Ma c’è di più: risulta leale la condotta di un calciatore che nega il grave addebito invocando addirittura i propri figli (cfrhttps://www.youtube.com/shorts/7B2D_zAv4qs), nonostante – come riferito nel Comunicato Ufficiale n. 399/AA – il fatto “risulta evidente dalle immagini televisive, di piena garanzia tecnica e documentale”?
Dovrebbe essere stigmatizzata e sanzionata autonomamente proprio la condotta successivamente tenuta, allorquando per rendere credibile la propria tesi di fronte alla pubblica opinione ci si permette di coinvolgere i propri figli e valori sacri come l’educazione e l’esempio: è questo fatto, in sé, a rendere ancor più deplorevole la condotta, non in linea con i doveri di “lealtà (non solo) sportiva” cui un calciatore deve sempre informare i propri comportamenti: non si può simulare in campo, ma men che meno fuori dal campo!
Insomma, illecito (regolamentare) su illecito (etico-comportamentale)!
Come noto, la “ lealtà sportiva” costituisce una clausola generale che si sostanzia, da un lato, in una regola di comportamento oggettivamente valutabile e, dall’altro, in un parametro di legittimità del comportamento in concreto tenuto da ciascun associato e affiliato all’ordinamento sportivo. Proprio il carattere necessariamente ampio ed elastico della clausola generale in esame comporta, sul piano della fattispecie astratta, un’attenuazione dei principi di legalità e tipicità dell’illecito sportivo (cd “principio di indeterminatezza ” dell’illecito sportivo), che richiede l’ individuazione volta per volta, in base alle circostanze del caso concreto, del precetto specificatamente violato (CFA, Sezione I, n. 77/2019-2020), giuridicamente rilevante, al fine di ricostruire la regola comportamentale che si sarebbe dovuta tenere.

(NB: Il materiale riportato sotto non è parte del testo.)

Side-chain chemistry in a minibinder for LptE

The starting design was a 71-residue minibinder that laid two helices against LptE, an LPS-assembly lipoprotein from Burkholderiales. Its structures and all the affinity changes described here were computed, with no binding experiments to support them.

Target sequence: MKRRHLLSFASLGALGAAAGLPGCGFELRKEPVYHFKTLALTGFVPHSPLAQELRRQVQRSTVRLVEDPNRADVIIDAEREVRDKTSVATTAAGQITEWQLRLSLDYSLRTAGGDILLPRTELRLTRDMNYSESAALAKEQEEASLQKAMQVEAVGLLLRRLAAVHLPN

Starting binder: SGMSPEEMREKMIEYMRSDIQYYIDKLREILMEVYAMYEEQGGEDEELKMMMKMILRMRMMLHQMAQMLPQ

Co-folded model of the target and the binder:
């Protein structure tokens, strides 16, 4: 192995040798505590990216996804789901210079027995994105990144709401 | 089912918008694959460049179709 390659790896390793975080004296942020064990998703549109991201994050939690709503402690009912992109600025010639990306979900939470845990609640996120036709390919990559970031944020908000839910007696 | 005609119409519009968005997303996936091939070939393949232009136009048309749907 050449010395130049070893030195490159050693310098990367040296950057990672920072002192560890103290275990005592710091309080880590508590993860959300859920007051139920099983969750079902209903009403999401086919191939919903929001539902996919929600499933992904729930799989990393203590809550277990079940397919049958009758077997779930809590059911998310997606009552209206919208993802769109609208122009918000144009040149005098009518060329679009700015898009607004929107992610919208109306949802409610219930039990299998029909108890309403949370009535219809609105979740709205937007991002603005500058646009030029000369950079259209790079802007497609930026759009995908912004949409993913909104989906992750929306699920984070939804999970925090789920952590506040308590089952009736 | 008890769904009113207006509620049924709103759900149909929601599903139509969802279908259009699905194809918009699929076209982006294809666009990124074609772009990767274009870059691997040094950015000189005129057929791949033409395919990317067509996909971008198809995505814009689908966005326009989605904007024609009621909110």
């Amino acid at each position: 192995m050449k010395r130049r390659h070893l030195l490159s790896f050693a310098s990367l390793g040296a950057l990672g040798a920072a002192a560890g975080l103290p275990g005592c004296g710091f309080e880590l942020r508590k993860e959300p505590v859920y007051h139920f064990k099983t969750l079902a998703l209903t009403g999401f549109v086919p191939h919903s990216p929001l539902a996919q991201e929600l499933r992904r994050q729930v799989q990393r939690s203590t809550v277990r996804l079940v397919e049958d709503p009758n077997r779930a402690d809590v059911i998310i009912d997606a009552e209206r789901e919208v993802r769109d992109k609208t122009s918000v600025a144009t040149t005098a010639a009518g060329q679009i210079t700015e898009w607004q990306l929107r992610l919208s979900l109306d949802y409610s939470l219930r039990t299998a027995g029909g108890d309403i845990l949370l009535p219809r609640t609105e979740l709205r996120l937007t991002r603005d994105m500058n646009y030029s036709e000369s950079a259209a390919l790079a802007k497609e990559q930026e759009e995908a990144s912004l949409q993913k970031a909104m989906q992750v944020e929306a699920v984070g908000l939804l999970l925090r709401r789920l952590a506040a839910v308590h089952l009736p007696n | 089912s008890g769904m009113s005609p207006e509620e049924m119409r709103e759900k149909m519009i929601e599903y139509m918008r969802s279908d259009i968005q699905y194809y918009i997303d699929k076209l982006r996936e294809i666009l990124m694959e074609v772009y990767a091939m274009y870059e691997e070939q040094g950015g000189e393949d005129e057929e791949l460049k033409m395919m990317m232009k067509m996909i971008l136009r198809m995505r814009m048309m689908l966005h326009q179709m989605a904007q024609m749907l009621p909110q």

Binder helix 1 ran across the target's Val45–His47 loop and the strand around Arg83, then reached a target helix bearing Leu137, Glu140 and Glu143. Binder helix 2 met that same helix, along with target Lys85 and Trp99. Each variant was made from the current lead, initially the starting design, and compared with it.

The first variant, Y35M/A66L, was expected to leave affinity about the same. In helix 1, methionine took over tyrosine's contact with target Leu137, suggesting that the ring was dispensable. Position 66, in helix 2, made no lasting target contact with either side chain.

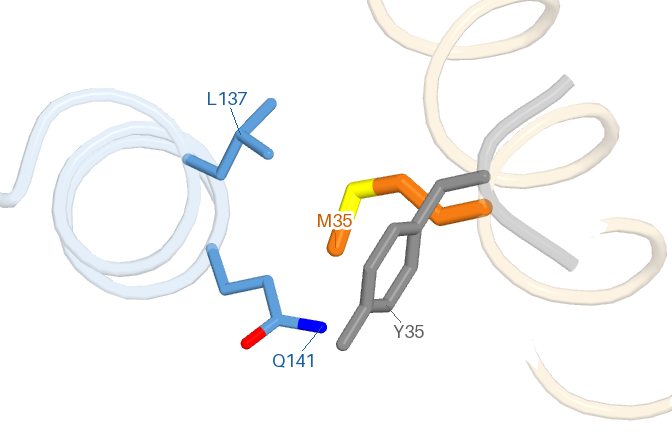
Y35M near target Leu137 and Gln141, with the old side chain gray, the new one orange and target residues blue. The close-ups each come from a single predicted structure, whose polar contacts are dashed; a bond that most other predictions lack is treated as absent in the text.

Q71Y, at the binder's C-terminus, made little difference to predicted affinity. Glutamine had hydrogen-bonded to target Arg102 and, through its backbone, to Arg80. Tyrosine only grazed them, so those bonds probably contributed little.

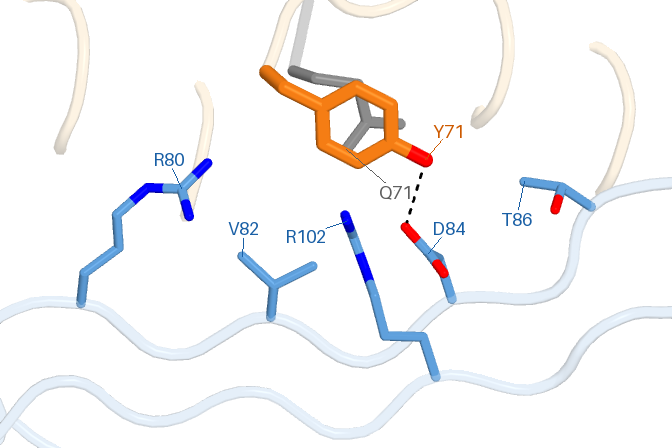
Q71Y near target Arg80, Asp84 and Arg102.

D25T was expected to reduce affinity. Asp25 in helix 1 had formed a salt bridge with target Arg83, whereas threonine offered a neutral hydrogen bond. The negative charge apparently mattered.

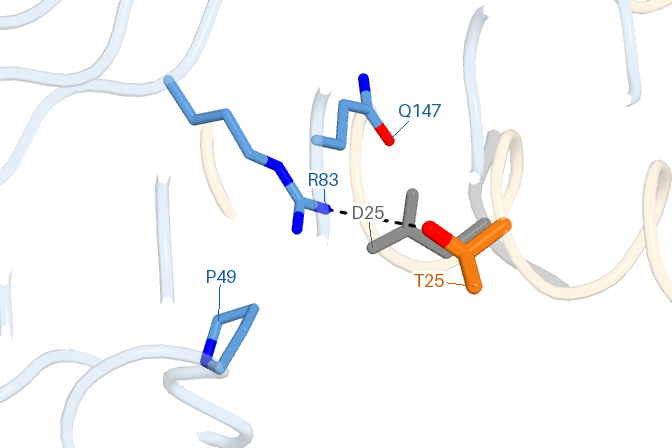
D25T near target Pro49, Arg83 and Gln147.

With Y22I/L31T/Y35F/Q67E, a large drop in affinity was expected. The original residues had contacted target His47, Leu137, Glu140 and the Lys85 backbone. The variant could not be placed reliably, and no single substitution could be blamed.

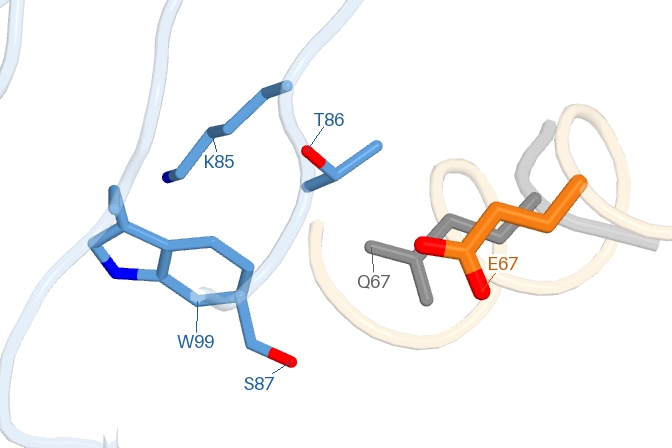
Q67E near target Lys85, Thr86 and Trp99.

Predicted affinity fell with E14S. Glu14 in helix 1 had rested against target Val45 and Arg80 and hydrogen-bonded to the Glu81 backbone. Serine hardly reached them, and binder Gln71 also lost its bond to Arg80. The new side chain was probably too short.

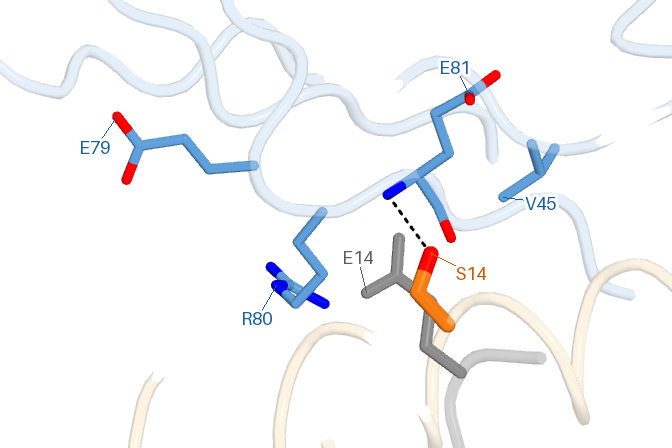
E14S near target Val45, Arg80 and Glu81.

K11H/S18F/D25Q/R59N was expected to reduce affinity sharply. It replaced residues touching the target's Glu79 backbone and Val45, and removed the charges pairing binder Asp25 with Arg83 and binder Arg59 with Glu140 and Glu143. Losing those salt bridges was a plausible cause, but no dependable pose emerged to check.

A nostro avviso, quindi, il coinvolgimento dei figli per negare un fatto evidente e riconosciuto una volta posto al cospetto della Giustizia Sportiva, avrebbe meritato una ulteriore sanzione, ben più significativa, ai sensi dell’art. 4 del Codice della Giustizia Sportiva, perché, oltre che diseducativo, è assolutamente sleale negare sulla “testa dei propri figli”.